Copy each line that includes the string "family" from the material into your answer.

================================

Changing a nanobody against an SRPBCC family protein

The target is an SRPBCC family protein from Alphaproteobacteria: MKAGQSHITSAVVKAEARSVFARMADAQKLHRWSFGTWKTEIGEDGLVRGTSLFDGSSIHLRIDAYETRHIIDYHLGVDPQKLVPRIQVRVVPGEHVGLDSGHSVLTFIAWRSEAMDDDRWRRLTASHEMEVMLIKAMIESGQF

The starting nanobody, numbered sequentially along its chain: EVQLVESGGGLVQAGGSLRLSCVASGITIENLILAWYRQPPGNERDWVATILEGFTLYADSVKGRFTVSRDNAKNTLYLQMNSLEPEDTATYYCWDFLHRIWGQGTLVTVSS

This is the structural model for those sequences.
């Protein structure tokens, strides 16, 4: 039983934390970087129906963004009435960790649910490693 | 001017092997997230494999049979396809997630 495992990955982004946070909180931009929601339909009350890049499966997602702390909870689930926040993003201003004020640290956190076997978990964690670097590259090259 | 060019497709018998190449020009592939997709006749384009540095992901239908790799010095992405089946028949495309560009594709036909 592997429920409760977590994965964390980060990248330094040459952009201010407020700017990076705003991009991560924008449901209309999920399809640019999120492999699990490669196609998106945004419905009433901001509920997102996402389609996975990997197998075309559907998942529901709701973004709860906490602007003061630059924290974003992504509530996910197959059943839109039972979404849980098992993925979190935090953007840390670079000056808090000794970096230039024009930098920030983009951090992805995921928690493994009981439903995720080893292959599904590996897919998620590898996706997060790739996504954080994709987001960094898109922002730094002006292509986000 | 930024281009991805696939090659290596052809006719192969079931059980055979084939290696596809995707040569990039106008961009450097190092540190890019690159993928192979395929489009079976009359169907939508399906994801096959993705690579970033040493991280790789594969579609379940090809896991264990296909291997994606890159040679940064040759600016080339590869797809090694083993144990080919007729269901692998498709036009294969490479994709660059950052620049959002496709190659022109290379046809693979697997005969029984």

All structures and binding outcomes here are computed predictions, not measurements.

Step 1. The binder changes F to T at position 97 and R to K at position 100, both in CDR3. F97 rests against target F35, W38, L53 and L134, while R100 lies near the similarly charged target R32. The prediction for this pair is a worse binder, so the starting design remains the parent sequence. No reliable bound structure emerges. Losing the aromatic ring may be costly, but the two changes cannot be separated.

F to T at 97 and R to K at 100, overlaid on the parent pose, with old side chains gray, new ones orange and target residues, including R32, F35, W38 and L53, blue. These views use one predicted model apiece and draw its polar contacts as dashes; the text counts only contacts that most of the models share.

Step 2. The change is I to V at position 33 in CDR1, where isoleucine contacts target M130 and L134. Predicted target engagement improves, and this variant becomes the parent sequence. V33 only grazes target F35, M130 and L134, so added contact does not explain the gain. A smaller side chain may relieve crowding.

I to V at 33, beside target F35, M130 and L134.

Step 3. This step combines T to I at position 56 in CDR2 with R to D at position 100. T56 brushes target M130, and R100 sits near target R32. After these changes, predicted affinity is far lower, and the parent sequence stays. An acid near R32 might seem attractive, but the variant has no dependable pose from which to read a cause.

================================

**Answer to this problem**
Changing a nanobody against an SRPBCC family protein
The target is an SRPBCC family protein from Alphaproteobacteria: MKAGQSHITSAVVKAEARSVFARMADAQKLHRWSFGTWKTEIGEDGLVRGTSLFDGSSIHLRIDAYETRHIIDYHLGVDPQKLVPRIQVRVVPGEHVGLDSGHSVLTFIAWRSEAMDDDRWRRLTASHEMEVMLIKAMIESGQF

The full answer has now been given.